### What is required
Repeat the data exactly, please; no pictures belong in the copy.

### Material to process
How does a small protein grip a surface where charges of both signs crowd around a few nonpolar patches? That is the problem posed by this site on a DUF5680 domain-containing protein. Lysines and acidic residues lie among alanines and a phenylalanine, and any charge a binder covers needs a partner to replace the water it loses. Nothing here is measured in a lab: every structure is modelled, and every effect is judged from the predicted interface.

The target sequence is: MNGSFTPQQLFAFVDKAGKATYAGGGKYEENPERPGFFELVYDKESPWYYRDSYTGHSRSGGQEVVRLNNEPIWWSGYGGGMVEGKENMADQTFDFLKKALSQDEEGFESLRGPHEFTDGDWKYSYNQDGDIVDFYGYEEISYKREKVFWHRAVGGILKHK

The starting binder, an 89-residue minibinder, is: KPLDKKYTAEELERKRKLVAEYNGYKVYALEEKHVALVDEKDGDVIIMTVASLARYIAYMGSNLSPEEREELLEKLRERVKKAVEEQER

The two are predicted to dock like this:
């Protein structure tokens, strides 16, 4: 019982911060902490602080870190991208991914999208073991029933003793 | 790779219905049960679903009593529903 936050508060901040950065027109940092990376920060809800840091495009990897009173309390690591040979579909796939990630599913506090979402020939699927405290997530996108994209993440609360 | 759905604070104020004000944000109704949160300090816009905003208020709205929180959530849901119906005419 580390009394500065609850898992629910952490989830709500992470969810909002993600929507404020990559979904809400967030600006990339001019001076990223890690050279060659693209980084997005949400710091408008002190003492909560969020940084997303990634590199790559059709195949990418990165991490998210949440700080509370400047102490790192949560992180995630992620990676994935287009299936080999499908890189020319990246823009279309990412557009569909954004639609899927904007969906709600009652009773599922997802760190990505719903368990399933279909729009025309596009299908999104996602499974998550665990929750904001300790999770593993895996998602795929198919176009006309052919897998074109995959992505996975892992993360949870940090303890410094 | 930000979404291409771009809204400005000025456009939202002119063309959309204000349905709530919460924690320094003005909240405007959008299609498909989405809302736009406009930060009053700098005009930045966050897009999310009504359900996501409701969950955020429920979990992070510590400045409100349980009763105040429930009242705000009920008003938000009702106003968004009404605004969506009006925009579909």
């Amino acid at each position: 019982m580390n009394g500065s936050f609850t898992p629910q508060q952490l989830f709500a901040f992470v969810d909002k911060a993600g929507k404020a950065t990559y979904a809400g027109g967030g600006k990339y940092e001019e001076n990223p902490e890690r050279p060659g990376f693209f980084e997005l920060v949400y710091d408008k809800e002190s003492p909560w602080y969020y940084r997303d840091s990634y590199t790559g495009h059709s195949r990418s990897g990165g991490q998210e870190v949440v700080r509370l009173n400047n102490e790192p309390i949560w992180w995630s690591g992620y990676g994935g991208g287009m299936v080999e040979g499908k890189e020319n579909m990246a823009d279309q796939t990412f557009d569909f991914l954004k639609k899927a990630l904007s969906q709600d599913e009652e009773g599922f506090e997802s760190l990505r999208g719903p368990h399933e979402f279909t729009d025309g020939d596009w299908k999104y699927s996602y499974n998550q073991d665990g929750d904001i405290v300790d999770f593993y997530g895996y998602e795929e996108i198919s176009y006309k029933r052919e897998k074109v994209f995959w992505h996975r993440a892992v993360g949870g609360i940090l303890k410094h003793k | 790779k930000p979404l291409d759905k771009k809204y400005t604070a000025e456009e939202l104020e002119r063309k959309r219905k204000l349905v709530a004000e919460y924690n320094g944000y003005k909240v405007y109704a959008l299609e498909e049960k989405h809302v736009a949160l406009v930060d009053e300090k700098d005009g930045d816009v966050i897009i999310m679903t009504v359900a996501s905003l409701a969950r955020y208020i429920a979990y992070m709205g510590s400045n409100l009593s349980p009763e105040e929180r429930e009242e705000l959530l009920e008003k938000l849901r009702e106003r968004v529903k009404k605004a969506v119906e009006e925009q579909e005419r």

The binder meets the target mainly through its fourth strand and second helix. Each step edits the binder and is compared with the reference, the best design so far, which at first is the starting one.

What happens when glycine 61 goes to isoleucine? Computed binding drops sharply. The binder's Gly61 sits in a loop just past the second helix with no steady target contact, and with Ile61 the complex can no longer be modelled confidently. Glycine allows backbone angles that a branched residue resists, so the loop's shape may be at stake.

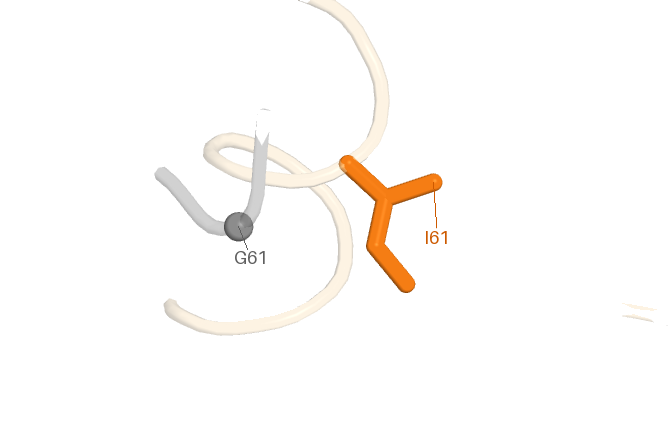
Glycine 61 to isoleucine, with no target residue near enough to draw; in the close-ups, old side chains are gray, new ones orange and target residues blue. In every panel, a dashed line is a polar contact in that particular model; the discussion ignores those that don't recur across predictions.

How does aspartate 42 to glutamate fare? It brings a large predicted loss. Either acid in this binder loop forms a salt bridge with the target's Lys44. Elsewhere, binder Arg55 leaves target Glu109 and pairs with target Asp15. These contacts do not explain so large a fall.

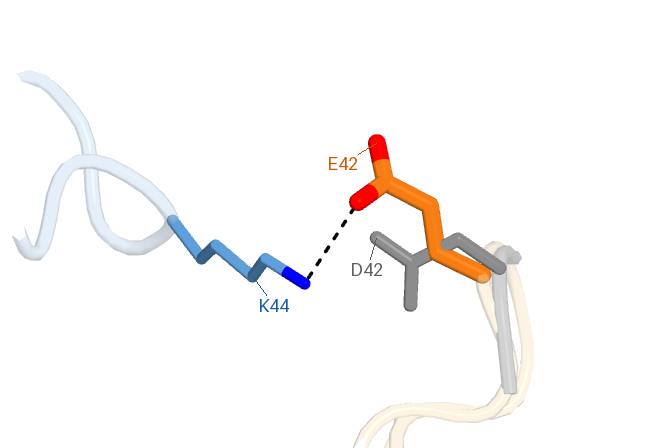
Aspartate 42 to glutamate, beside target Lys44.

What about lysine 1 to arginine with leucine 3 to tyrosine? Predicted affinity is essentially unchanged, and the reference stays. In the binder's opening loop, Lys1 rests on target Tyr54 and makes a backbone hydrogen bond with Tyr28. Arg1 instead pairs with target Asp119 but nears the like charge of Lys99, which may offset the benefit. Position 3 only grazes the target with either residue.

### Response to this task
How does a small protein grip a surface where charges of both signs crowd around a few nonpolar patches? That is the problem posed by this site on a DUF5680 domain-containing protein. Lysines and acidic residues lie among alanines and a phenylalanine, and any charge a binder covers needs a partner to replace the water it loses. Nothing here is measured in a lab: every structure is modelled, and every effect is judged from the predicted interface.

The target sequence is: MNGSFTPQQLFAFVDKAGKATYAGGGKYEENPERPGFFELVYDKESPWYYRDSYTGHSRSGGQEVVRLNNEPIWWSGYGGGMVEGKENMADQTFDFLKKALSQDEEGFESLRGPHEFTDGDWKYSYNQDGDIVDFYGYEEISYKREKVFWHRAVGGILKHK

The starting binder, an 89-residue minibinder, is: KPLDKKYTAEELERKRKLVAEYNGYKVYALEEKHVALVDEKDGDVIIMTVASLARYIAYMGSNLSPEEREELLEKLRERVKKAVEEQER

The two are predicted to dock like this:
């Protein structure tokens, strides 16, 4: 019982911060902490602080870190991208991914999208073991029933003793 | 790779219905049960679903009593529903 936050508060901040950065027109940092990376920060809800840091495009990897009173309390690591040979579909796939990630599913506090979402020939699927405290997530996108994209993440609360 | 759905604070104020004000944000109704949160300090816009905003208020709205929180959530849901119906005419 580390009394500065609850898992629910952490989830709500992470969810909002993600929507404020990559979904809400967030600006990339001019001076990223890690050279060659693209980084997005949400710091408008002190003492909560969020940084997303990634590199790559059709195949990418990165991490998210949440700080509370400047102490790192949560992180995630992620990676994935287009299936080999499908890189020319990246823009279309990412557009569909954004639609899927904007969906709600009652009773599922997802760190990505719903368990399933279909729009025309596009299908999104996602499974998550665990929750904001300790999770593993895996998602795929198919176009006309052919897998074109995959992505996975892992993360949870940090303890410094 | 930000979404291409771009809204400005000025456009939202002119063309959309204000349905709530919460924690320094003005909240405007959008299609498909989405809302736009406009930060009053700098005009930045966050897009999310009504359900996501409701969950955020429920979990992070510590400045409100349980009763105040429930009242705000009920008003938000009702106003968004009404605004969506009006925009579909």
């Amino acid at each position: 019982m580390n009394g500065s936050f609850t898992p629910q508060q952490l989830f709500a901040f992470v969810d909002k911060a993600g929507k404020a950065t990559y979904a809400g027109g967030g600006k990339y940092e001019e001076n990223p902490e890690r050279p060659g990376f693209f980084e997005l920060v949400y710091d408008k809800e002190s003492p909560w602080y969020y940084r997303d840091s990634y590199t790559g495009h059709s195949r990418s990897g990165g991490q998210e870190v949440v700080r509370l009173n400047n102490e790192p309390i949560w992180w995630s690591g992620y990676g994935g991208g287009m299936v080999e040979g499908k890189e020319n579909m990246a823009d279309q796939t990412f557009d569909f991914l954004k639609k899927a990630l904007s969906q709600d599913e009652e009773g599922f506090e997802s760190l990505r999208g719903p368990h399933e979402f279909t729009d025309g020939d596009w299908k999104y699927s996602y499974n998550q073991d665990g929750d904001i405290v300790d999770f593993y997530g895996y998602e795929e996108i198919s176009y006309k029933r052919e897998k074109v994209f995959w992505h996975r993440a892992v993360g949870g609360i940090l303890k410094h003793k | 790779k930000p979404l291409d759905k771009k809204y400005t604070a000025e456009e939202l104020e002119r063309k959309r219905k204000l349905v709530a004000e919460y924690n320094g944000y003005k909240v405007y109704a959008l299609e498909e049960k989405h809302v736009a949160l406009v930060d009053e300090k700098d005009g930045d816009v966050i897009i999310m679903t009504v359900a996501s905003l409701a969950r955020y208020i429920a979990y992070m709205g510590s400045n409100l009593s349980p009763e105040e929180r429930e009242e705000l959530l009920e008003k938000l849901r009702e106003r968004v529903k009404k605004a969506v119906e009006e925009q579909e005419r």

The binder meets the target mainly through its fourth strand and second helix. Each step edits the binder and is compared with the reference, the best design so far, which at first is the starting one.

What happens when glycine 61 goes to isoleucine? Computed binding drops sharply. The binder's Gly61 sits in a loop just past the second helix with no steady target contact, and with Ile61 the complex can no longer be modelled confidently. Glycine allows backbone angles that a branched residue resists, so the loop's shape may be at stake.

Glycine 61 to isoleucine, with no target residue near enough to draw; in the close-ups, old side chains are gray, new ones orange and target residues blue. In every panel, a dashed line is a polar contact in that particular model; the discussion ignores those that don't recur across predictions.

How does aspartate 42 to glutamate fare? It brings a large predicted loss. Either acid in this binder loop forms a salt bridge with the target's Lys44. Elsewhere, binder Arg55 leaves target Glu109 and pairs with target Asp15. These contacts do not explain so large a fall.

Aspartate 42 to glutamate, beside target Lys44.

What about lysine 1 to arginine with leucine 3 to tyrosine? Predicted affinity is essentially unchanged, and the reference stays. In the binder's opening loop, Lys1 rests on target Tyr54 and makes a backbone hydrogen bond with Tyr28. Arg1 instead pairs with target Asp119 but nears the like charge of Lys99, which may offset the benefit. Position 3 only grazes the target with either residue.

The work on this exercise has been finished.